GASDS What's the rule?

GASDS What's the rule?

Didn't find your answer?

I am a treasurer of the local Air Cadets, a Scout Group and prepare accounts for my Rotary Club.

The Air Cadets have local squadrons who have a civilian committee to raise funds and provide most of the equipment. The committee is autonomous and the activities of each Squadron can be totally different but within the framework of the RAF guidelines. They claim Gift Aid on donations and we have claimed GASDS on bagpacks etc.

A squadron in Wales has had a GASDS claim knocked back by HMRC saying that it is connected to the national Air Cadets Organisation (ACO) and the £5,000 limit applies to all squadrons not each one. So ACO sent a letter to all treasurers saying 'don't claim and expect to repay what you have'. 
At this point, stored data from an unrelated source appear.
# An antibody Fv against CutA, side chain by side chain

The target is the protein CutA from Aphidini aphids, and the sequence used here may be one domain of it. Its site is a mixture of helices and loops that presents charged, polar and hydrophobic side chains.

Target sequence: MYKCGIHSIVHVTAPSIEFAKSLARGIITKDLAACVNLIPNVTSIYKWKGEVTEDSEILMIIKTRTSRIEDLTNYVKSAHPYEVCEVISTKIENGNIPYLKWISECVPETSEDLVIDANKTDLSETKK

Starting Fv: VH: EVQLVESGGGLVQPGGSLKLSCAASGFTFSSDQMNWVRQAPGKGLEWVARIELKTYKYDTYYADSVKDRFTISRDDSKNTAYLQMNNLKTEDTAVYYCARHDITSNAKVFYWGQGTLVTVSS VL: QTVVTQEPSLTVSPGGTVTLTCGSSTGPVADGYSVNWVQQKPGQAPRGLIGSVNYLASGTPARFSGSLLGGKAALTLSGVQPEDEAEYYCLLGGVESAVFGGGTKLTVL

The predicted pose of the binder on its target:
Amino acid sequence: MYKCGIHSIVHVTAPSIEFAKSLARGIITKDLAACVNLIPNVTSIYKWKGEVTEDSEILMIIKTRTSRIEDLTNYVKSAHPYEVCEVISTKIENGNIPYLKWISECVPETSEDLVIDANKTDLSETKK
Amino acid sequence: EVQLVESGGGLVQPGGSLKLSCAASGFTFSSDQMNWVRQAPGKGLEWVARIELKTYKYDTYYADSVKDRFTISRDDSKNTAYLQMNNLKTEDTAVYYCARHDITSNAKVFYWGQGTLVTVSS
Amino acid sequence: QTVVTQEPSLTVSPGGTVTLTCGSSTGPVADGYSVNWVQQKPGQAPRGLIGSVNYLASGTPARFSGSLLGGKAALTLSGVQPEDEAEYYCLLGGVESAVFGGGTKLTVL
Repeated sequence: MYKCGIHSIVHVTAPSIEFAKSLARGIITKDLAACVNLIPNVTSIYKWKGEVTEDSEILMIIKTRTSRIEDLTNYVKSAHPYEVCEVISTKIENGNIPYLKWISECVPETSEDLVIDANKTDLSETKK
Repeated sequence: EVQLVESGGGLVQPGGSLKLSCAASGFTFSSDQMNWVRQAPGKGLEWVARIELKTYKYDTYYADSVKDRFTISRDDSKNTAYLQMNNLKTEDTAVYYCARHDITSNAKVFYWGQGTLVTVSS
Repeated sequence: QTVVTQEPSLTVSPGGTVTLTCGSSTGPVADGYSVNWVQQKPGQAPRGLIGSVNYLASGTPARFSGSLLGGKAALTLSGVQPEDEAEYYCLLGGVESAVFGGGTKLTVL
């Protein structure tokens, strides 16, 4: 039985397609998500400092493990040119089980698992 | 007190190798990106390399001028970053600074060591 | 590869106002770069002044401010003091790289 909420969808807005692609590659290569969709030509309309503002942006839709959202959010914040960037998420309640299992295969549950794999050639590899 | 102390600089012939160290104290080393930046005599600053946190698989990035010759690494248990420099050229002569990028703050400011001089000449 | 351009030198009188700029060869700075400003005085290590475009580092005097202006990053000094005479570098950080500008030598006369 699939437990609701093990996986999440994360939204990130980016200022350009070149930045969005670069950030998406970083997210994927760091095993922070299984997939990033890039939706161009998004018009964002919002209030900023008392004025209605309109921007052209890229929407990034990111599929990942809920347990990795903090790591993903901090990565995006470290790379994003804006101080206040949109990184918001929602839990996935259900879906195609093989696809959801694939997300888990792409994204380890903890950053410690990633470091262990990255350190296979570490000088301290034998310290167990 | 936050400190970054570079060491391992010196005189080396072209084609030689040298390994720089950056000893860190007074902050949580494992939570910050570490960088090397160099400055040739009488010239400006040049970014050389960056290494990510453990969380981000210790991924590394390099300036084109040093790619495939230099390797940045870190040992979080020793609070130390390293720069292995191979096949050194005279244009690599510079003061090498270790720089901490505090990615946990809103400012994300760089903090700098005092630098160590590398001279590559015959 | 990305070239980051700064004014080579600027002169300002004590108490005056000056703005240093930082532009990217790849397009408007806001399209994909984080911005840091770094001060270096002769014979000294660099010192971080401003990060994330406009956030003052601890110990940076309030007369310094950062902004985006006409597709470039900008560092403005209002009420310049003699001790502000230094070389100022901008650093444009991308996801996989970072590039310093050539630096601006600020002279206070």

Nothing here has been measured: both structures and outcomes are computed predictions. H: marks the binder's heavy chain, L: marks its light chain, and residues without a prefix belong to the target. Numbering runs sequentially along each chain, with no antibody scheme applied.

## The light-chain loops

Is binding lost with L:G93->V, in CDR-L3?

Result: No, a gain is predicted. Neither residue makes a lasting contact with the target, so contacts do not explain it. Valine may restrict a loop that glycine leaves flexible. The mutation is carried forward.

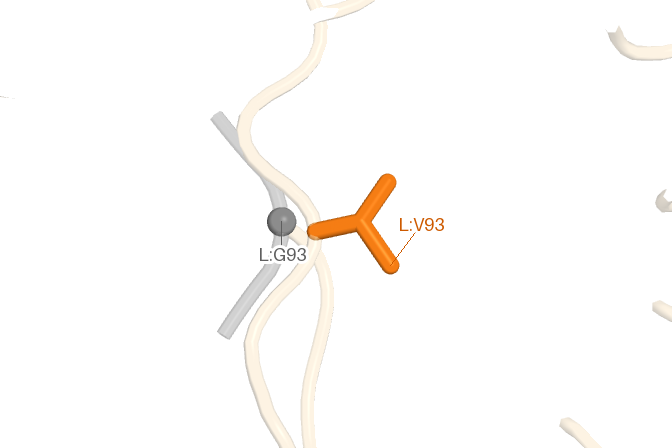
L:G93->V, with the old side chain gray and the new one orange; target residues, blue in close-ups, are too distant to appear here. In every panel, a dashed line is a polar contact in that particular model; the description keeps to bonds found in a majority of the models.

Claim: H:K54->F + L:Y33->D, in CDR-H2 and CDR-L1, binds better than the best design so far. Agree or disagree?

I see no difference between Cadets and Rotary in that we all do the same sort of things and have a national organisation supplying framework rules. Locally we do our own thing and are autonomous.

I checked with the Scout resource pages on the web and they have an even wackier slant on why you cannot claim GASDS on bag packs an carwashes outside the Scout Hut. They say that they are using the Community Hall scheme where you can claim £5,000 donations raised within each Community Hall you frequent so cannot claim the basic GASDS £5000 donations outside that hall.  That is not what the Gov.uk website is currently saying (it even shows an example of a claim for both).  I have written to them querying this odd advice.
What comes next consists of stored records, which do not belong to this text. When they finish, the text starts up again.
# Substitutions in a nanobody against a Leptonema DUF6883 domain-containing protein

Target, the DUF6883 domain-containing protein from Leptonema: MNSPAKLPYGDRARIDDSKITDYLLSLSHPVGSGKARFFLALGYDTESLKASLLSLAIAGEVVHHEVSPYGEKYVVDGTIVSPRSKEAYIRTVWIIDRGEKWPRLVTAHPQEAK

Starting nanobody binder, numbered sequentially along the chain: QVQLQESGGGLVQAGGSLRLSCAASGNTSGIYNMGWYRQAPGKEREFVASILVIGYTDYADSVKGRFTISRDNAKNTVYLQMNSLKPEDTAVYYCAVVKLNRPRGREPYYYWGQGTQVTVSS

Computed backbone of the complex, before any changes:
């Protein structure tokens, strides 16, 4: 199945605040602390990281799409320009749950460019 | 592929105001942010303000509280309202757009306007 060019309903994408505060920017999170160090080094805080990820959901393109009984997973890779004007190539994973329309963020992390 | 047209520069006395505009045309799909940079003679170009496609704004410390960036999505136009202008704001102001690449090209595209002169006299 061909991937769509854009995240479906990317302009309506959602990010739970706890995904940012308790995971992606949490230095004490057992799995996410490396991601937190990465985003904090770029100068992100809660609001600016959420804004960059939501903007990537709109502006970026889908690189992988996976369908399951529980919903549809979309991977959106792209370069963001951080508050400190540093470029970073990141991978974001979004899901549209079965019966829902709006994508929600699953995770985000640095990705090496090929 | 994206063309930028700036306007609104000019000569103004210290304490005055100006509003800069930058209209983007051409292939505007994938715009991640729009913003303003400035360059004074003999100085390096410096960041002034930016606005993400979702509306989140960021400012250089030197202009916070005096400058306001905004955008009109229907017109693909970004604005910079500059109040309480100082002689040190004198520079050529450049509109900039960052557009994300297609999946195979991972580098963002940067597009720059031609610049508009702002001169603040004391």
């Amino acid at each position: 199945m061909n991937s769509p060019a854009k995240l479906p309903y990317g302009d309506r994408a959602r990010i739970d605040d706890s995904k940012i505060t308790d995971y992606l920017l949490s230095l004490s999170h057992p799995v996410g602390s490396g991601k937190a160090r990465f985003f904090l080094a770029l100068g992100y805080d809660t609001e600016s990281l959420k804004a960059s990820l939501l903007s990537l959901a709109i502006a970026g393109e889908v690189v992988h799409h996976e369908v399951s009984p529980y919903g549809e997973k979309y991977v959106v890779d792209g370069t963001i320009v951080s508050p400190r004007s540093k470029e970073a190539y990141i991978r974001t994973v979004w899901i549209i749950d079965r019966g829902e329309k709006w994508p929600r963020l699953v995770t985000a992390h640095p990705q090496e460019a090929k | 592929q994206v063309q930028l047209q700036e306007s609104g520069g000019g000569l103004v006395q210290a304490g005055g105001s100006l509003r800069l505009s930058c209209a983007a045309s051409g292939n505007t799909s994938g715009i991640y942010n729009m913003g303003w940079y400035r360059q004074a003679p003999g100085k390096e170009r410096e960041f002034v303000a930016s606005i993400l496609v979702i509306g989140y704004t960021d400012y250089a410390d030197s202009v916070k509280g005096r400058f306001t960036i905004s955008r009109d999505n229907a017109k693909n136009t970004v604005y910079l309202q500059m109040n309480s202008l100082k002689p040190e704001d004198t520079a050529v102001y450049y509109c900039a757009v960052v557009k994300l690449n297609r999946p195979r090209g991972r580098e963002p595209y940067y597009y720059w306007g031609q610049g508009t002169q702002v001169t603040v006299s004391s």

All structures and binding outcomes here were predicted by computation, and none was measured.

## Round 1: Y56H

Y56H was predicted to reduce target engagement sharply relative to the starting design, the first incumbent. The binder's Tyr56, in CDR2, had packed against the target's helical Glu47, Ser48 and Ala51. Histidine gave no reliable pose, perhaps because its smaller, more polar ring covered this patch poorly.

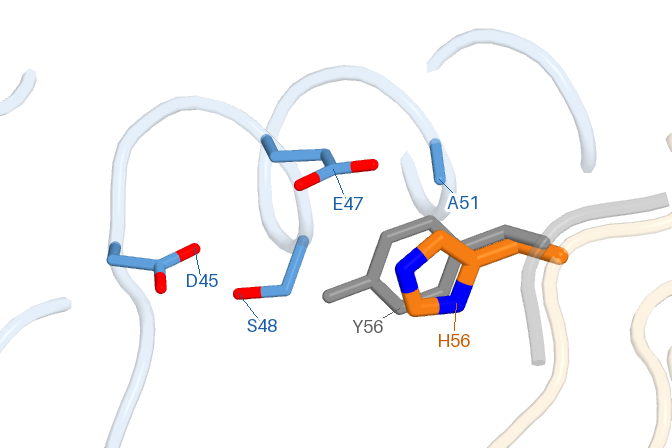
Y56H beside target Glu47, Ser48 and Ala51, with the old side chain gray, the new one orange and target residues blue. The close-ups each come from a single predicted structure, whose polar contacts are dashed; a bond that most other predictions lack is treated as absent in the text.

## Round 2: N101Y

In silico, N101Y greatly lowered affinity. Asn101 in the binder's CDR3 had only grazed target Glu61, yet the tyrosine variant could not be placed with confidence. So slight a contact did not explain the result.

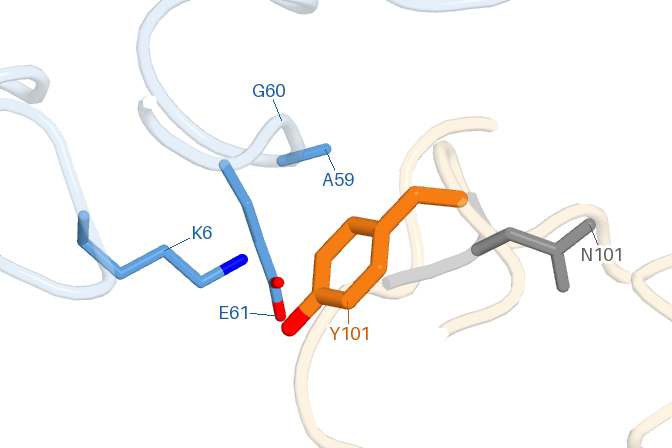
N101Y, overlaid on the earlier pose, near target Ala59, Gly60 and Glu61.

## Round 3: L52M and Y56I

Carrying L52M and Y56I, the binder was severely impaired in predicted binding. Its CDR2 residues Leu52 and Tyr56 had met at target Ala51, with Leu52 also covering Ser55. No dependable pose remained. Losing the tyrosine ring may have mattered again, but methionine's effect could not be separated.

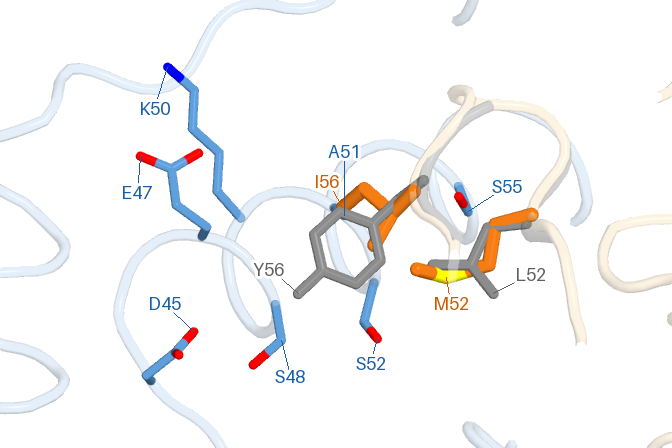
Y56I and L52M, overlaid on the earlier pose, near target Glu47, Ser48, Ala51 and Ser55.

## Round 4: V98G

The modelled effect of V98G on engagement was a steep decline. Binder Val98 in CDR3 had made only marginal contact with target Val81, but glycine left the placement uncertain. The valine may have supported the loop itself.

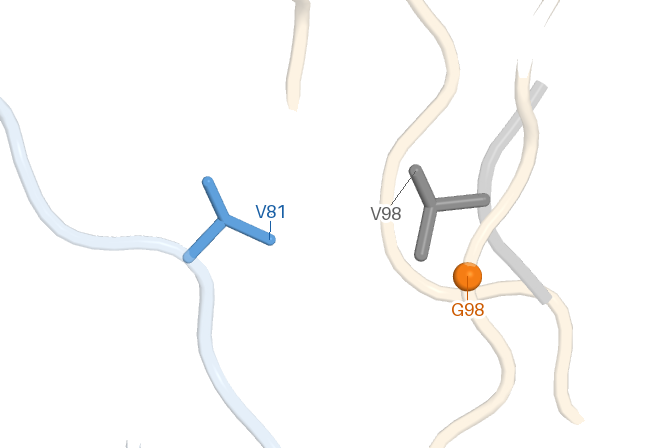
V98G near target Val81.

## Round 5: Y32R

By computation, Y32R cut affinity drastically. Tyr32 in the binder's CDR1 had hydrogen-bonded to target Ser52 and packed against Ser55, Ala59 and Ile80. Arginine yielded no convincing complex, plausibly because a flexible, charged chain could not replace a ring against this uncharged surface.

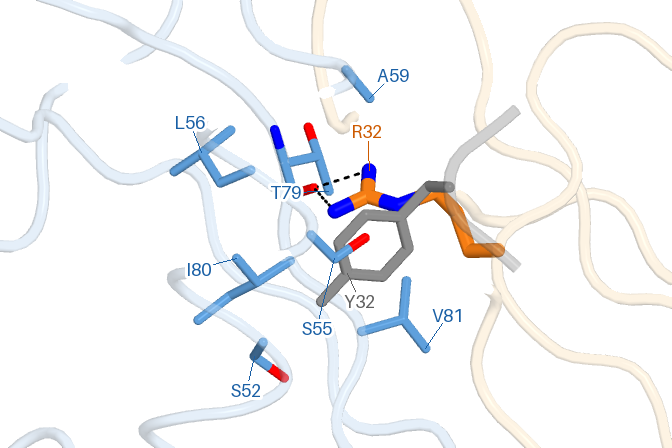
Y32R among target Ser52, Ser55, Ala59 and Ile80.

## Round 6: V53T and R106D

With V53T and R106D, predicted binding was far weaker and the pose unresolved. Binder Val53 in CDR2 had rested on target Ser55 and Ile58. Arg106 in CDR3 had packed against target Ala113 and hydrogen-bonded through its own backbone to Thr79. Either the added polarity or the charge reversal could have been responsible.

The connected party rule, I am sure, was intended to trap enterprising trustees who subdivided their charities, not to trap the youth organisations. I am also worried that ACO may take so long to rumble this out with HMRC that Squadrons put off claiming will go out of time to claim

Anyone with experience here? Am I right?

Replies (1)

Please login or register to join the discussion.

avatar
By girlofwight
17th Apr 2015 21:14

The devil will be in the detail
Most Rotary clubs are completely autonomous, with permission to use Rotary name and logo. RIBI don't, as far as I recall, consolidate accounts.

However a lot of charities have branches that are quasi autonomous, there may be a local committee and a local bank account, but the legal entity is a master one, and accounts are consolidated. Eg I used to act for a charity with about 30 branches, each with committee, banking, own accounts/examination, but the accounts were then consolidated for charities commission, HMRC etc. Gift aid was a central function with one claim across all branches.